Внешне четыре-пять лет, последовавшие за военной службой, еще были для Марселя потерянными годами; хотя на самом деле он собирал свой мед и наполнял им соты впечатлений и персонажей. Вокруг него политическая и литературная жизнь порождала партии и течения; натурализм и символизм спорили между собой за новое поколение; но теориями Марсель Пруст ничуть не интересовался. Как в Илье он делал себе запас образов природы, так и в Париже старался быть ближе к произведениям искусства и анализировать их. Одних друзей он просил приобщить его к живописи, и это выливалось в долгие прогулки по Лувру, других к музыке. Все упрекали его за то, что он проявлял слишком живое любопытство к Сен-Жерменскому предместью.[47] Отчасти, — говорит Грег, — это происходило потому что Предместье казалось ему неким недостижимым королевством. Почему позже он находил столько удовольствия, изображая блестящую светскую карьеру Свана? Да потому что она походила на его собственную, а еще потому что в обоих случаях обаяние вкуса и ума победило враждебные предрассудки. Правда, он написал однажды Полю Суде, что ему пришлось сделать над собой усилие — ему, всю жизнь вращавшемуся в свете, — чтобы поставить себя на место Рассказчика, который не знаком с герцогинями, но хотел бы познакомиться; но это один из редких случаев, когда он, сознательно или нет, проявил неточность. Его завоевание светского общества началось рано, это верно, однако все же это было завоеванием и требовало боевых действий.

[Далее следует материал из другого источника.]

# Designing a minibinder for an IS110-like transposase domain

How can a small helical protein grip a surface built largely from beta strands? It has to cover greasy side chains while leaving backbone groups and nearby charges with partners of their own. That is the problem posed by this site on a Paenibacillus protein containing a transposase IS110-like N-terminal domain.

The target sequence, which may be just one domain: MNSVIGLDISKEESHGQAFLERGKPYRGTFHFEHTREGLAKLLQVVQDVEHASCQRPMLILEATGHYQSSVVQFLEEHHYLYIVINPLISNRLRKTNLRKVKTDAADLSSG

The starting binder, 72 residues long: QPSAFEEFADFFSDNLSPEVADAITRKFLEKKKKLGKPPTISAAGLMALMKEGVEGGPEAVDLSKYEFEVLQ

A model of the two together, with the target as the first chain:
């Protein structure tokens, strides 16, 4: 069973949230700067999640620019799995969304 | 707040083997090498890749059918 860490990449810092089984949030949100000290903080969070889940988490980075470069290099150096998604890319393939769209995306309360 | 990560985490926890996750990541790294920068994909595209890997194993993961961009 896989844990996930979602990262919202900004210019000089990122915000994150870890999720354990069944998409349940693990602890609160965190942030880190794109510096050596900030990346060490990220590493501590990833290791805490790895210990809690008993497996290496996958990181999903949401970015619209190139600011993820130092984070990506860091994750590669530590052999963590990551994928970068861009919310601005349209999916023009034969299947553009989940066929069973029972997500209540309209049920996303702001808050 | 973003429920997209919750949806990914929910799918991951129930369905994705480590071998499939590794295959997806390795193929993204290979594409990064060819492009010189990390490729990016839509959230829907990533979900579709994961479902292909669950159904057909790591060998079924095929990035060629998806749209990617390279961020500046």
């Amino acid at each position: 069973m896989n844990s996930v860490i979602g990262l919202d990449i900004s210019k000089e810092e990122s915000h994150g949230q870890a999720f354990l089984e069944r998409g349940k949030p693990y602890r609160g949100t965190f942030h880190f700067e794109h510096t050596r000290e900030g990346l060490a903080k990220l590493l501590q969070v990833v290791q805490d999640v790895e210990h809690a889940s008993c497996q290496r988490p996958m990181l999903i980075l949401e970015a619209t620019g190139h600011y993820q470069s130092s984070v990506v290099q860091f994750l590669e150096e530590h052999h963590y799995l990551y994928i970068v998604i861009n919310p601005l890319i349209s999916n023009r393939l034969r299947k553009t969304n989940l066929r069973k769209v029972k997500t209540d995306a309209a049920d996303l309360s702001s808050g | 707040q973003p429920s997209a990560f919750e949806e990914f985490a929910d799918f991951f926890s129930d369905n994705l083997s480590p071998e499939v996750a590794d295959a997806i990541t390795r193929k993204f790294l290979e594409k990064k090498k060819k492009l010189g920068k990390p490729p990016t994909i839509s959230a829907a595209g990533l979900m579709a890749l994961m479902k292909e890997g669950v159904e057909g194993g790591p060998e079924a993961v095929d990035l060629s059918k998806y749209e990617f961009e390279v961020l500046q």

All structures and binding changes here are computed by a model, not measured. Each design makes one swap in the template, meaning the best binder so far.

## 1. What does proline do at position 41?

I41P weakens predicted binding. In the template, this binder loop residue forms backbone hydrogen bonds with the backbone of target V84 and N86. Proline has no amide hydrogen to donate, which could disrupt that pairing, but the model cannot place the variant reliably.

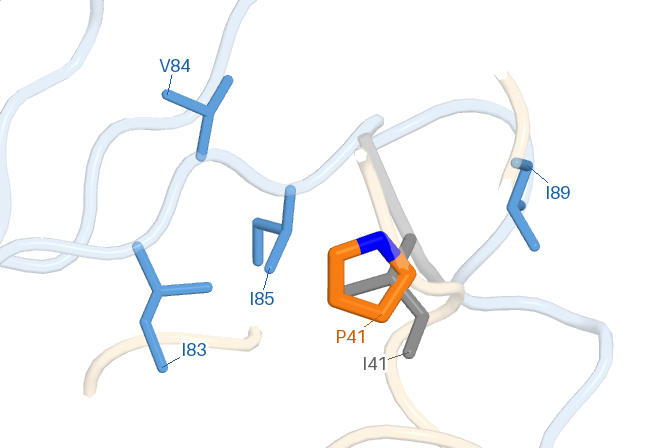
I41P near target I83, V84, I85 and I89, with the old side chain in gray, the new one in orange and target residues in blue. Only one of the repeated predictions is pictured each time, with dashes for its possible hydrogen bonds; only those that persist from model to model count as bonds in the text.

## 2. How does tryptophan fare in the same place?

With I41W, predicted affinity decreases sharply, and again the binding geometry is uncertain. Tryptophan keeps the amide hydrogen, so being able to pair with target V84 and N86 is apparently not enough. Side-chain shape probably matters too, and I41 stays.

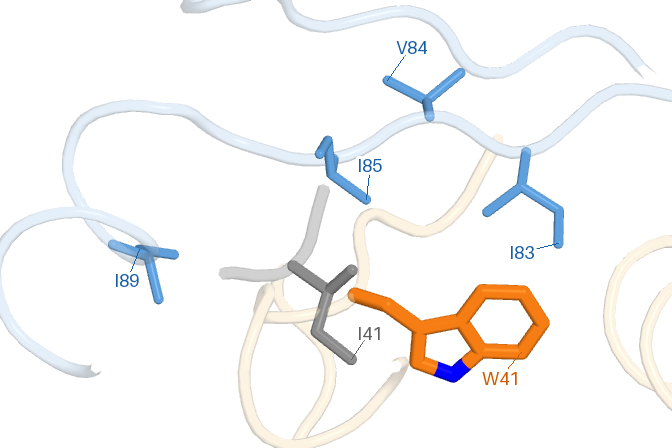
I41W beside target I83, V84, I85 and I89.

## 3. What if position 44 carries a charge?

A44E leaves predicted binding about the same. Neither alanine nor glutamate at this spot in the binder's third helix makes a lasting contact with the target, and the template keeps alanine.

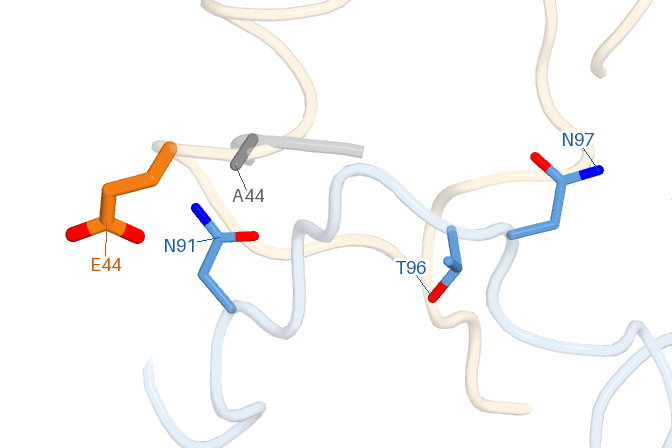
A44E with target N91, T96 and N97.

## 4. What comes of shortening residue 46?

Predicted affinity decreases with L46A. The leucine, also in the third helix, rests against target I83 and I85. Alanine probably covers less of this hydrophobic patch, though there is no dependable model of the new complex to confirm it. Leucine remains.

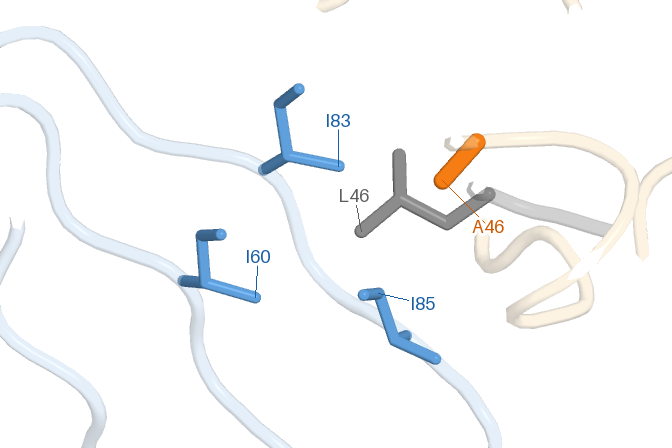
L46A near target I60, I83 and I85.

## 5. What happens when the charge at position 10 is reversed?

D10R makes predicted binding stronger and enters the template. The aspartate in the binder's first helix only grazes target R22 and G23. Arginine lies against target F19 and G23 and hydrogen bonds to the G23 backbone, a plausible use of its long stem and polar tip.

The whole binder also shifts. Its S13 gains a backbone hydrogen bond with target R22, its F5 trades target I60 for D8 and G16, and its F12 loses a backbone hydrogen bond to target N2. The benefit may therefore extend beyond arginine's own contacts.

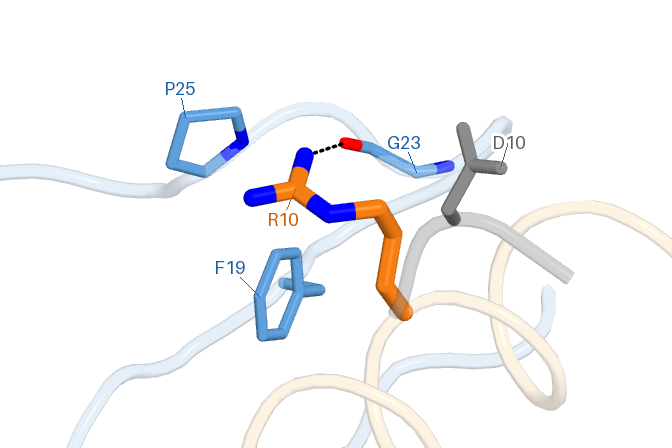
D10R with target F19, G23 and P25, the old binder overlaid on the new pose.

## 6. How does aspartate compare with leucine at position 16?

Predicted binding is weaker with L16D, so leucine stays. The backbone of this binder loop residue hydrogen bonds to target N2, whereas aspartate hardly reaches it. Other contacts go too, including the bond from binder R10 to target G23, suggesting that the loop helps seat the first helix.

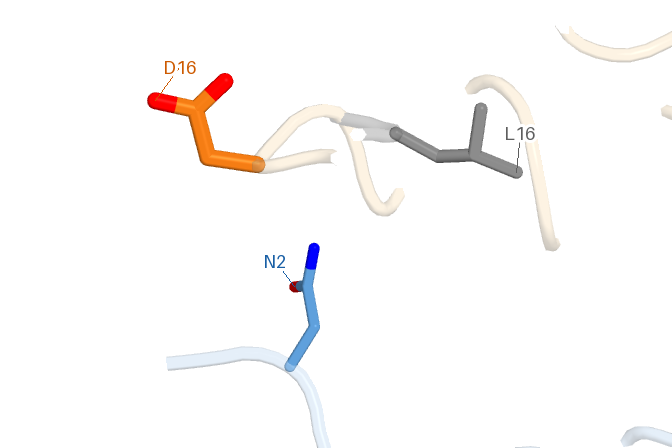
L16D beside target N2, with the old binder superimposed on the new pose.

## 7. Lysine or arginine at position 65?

Вначале было несколько хозяек салонов его детства: госпожа Строс, госпожа Анри Беньер, ее родственница госпожа Артюр Беньер (по прозванию «Не устоявшая Башня»), госпожа Арман де Кайаве, а также Мадлена Лемер, акварелистка, «сотворившая роз не меньше, чем сам Господь Бог», в салоне которой Пруст познакомился с принцессой Матильдой и впервые заметил графиню Грефюль и госпожу де Шевинье, которые позже послужили ему моделями. Именно там он близко сошелся с музыкантом Рейнальдо Аном, «обладавшим избытком всех достоинств и гением всяческих чар». На три года моложе Марселя, родившийся в Венесуэле, но совершенный француз по культуре, Рейнальдо проявил рано созревший талант, превосходный вкус и на диво универсальный ум. Садился ли он за рояль, чтобы играть и петь, говорил ли о книгах и людях, в его импровизациях было что-то неподражаемое — нежное и окрыленное. «Мне нравится, как вы поете, — сказала ему однажды Полина Виардо, — да, это просто, это хорошо…» Друзьям нравилось также, как он рассказывает.

По своей глубокой и требовательной культуре, по общему для обоих отвращению к напыщенности, по болезненной серьезности их напускного легкомыслия Марсель Пруст и Рейнальдо Ан были созданы, чтобы сойтись. И именно Рейнальдо помог Марселю в понимании музыки и собрал для него разрозненные элементы «короткой фразы» Вентёя. Пылкие друзья вместе читали великие книги: Марка Аврелия, «Загробные записки» и восторгались исходившим от них благородством. Марсель ценил у Рейнальдо врожденное понимание литературной красоты; Рейнальдо хвалил Марселя за способность уловить, что в «Приглашении к путешествию» Дюпарка музыка, подчеркивающая «Дитя мое, сестра моя», кажется неким плеоназмом. Оба одинаково любили природу и обладали одним и тем же меланхолическим пессимизмом. «Покориться грусти, которая неизбежно становится хлебом насущным любого мыслящего существа, — писал Рейнальдо в своих записных книжках, — и смотреть выше, чтобы не терять терпения, как говорит госпожа де Севинье». Философия Марселя Пруста была близка к этому. Дружба, которая строилась на превосходной общности вкусов, надолго сделает их неразлучными.